Seriously, its not like any real life net down hill journey is going to be a no brakes run straight down the mountain side. If that were the case then I could just jump in a billy cart and ride it down the mountain (you can't, you're not getting down the Blue Mountains in a billy cart, not in one piece).
Seriously, its not like any real life net down hill journey is going to be a no brakes run straight down the mountain side. If that were the case then I could just jump in a billy cart and ride it down the mountain (you can't, you're not getting down the Blue Mountains in a billy cart, not in one piece).[...] if you want regenerative braking you can buy a hybrid. [...]

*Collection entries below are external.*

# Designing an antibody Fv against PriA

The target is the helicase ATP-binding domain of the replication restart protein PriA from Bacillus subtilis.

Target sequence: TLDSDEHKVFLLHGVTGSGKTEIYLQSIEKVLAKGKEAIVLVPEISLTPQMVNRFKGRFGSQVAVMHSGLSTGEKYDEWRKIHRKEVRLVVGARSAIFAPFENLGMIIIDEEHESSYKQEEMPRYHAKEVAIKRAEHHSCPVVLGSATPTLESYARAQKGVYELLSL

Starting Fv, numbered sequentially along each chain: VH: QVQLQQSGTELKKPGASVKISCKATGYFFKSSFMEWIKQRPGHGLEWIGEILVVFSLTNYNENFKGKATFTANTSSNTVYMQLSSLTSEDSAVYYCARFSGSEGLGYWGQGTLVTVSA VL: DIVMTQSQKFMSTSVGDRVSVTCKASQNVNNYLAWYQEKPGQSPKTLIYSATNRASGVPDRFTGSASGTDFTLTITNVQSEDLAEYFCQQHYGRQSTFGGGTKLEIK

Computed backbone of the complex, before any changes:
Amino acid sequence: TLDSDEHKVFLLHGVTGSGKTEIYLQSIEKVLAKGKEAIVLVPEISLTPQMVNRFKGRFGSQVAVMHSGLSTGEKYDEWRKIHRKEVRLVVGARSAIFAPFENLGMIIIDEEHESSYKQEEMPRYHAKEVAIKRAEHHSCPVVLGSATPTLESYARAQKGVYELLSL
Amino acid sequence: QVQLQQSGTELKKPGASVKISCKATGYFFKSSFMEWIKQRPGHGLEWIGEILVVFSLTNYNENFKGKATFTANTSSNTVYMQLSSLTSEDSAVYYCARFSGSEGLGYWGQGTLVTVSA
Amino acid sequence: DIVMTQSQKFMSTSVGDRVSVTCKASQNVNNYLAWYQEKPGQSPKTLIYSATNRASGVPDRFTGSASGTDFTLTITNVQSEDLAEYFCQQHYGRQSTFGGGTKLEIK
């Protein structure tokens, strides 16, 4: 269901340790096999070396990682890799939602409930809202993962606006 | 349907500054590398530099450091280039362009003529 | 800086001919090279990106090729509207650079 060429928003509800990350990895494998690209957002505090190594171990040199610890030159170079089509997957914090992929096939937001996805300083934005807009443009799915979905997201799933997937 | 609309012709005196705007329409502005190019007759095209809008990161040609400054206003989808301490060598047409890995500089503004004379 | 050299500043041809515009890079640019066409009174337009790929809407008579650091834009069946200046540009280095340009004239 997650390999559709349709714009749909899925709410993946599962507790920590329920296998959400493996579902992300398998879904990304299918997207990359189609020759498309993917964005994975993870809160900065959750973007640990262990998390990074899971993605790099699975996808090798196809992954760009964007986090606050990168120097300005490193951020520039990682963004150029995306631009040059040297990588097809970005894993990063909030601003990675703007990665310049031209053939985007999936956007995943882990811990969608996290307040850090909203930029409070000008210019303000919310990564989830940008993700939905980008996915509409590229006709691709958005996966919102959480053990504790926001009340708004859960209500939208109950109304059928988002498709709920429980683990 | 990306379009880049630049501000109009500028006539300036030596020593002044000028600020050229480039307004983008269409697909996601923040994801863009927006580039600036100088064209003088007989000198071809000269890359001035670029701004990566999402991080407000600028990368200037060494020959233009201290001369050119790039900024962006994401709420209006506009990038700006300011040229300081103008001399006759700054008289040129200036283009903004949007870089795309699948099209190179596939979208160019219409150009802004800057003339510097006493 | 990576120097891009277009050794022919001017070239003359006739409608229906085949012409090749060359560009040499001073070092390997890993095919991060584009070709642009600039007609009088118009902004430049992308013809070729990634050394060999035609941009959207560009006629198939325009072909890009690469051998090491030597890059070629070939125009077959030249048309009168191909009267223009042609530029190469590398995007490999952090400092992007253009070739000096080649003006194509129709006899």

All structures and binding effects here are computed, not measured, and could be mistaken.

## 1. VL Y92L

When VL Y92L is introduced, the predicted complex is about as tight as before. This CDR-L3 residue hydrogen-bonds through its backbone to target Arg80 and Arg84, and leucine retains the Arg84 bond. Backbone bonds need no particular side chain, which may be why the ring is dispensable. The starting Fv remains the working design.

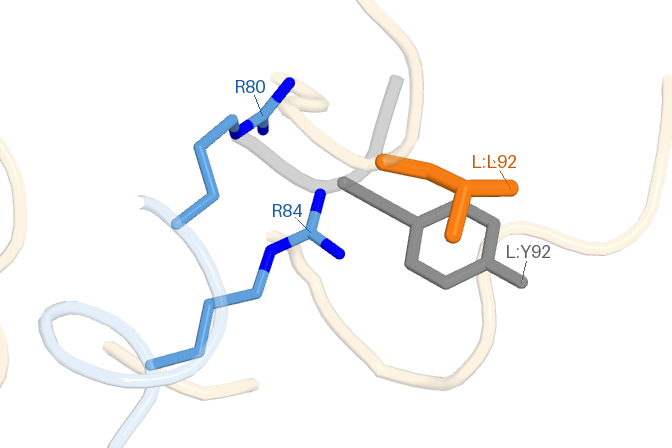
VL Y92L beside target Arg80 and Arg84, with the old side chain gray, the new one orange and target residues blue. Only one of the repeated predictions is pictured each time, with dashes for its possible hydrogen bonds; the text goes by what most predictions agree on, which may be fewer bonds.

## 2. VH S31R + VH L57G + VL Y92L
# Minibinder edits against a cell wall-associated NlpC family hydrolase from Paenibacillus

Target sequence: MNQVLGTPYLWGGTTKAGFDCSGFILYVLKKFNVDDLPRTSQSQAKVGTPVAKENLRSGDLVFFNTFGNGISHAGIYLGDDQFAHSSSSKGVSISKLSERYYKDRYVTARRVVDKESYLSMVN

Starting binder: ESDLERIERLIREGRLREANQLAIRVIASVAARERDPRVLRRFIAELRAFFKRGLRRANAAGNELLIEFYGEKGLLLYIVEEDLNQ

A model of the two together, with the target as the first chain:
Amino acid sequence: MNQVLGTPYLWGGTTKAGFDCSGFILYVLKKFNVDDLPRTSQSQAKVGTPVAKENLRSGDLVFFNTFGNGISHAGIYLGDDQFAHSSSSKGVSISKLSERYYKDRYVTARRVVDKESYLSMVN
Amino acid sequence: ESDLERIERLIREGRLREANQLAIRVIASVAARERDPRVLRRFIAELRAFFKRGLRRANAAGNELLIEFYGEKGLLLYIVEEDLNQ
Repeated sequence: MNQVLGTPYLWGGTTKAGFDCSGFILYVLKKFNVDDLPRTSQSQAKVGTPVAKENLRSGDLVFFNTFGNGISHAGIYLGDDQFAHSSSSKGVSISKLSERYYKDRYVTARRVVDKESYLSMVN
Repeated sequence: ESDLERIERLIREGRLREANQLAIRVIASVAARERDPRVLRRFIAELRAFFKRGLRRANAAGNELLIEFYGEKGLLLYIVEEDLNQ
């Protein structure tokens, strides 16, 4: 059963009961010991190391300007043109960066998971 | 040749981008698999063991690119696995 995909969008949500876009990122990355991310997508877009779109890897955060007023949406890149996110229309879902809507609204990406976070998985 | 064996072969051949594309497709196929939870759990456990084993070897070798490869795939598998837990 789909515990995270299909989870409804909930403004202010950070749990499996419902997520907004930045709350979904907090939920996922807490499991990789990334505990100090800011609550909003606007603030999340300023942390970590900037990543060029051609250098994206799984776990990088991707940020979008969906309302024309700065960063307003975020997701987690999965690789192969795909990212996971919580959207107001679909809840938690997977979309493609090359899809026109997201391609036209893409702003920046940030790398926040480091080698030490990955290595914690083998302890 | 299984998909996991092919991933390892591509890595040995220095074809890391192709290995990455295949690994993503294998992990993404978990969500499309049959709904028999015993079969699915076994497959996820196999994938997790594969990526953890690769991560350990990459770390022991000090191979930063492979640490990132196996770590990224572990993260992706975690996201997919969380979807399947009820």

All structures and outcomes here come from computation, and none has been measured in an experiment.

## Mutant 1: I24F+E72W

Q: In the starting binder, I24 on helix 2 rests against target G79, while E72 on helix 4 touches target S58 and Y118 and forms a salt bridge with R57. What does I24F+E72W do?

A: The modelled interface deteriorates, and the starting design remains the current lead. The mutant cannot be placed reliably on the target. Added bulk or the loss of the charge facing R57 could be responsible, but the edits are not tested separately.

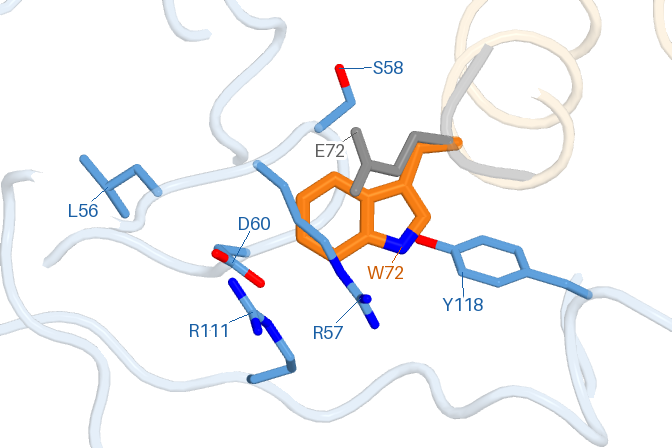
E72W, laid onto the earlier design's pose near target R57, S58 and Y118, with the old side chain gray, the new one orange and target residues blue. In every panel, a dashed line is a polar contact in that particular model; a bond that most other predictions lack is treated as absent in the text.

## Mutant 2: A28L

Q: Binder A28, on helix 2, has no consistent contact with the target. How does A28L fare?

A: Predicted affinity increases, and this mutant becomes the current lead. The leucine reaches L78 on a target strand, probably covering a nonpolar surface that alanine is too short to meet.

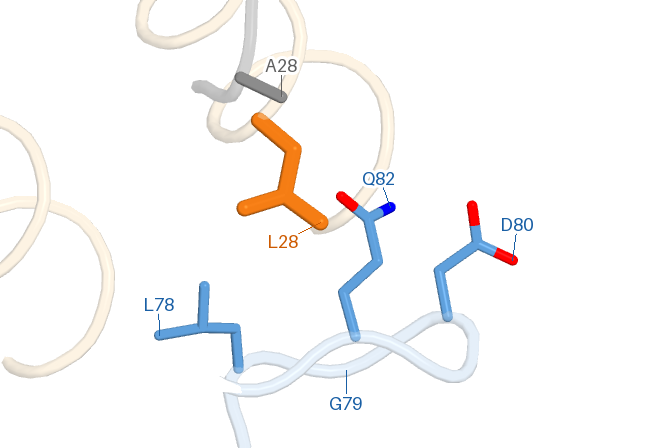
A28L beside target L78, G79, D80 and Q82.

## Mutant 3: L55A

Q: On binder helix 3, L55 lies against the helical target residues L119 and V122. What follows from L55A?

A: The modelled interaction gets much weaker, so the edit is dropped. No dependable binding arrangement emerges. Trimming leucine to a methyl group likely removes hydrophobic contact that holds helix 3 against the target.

@Silversolder: If I may ask: which hybrid car do you have? I assume it is a Toyota because AFAIK they are the only ones using Atkinson cycle engines in their hybrids.
Seriously, its not like any real life net down hill journey is going to be a no brakes run straight down the mountain side. If that were the case then I could just jump in a billy cart and ride it down the mountain (you can't, you're not getting down the Blue Mountains in a billy cart, not in one piece).It doesn't matter at all. Being nearly out of fuel / charge on the top of a mountain is such an edge case that it isn't relevant to begin with. And if you want regenerative braking you can buy a hybrid. Much better for the environment too all things considered. And since Dave appearantly has changed the distance and starting range let me choose the temperature at -25 deg C.
...
You can twist this anyway you want. Change the scales of length, change the regen efficiency, change the proportions uphill and downhill, even make the whole thing downhill, the result will be the same: the EV will go the furthest with the most range left over.
The point is: ICE cars have no regen, at all. EVs have regen. In any situation beyond just a hypothetical, unrealistic, race track run with no braking. The EV is coming out on top. There is no question or uncertainty about it. EVs have regen. ICE cars don't have regen. EVs are unequivocally more efficient.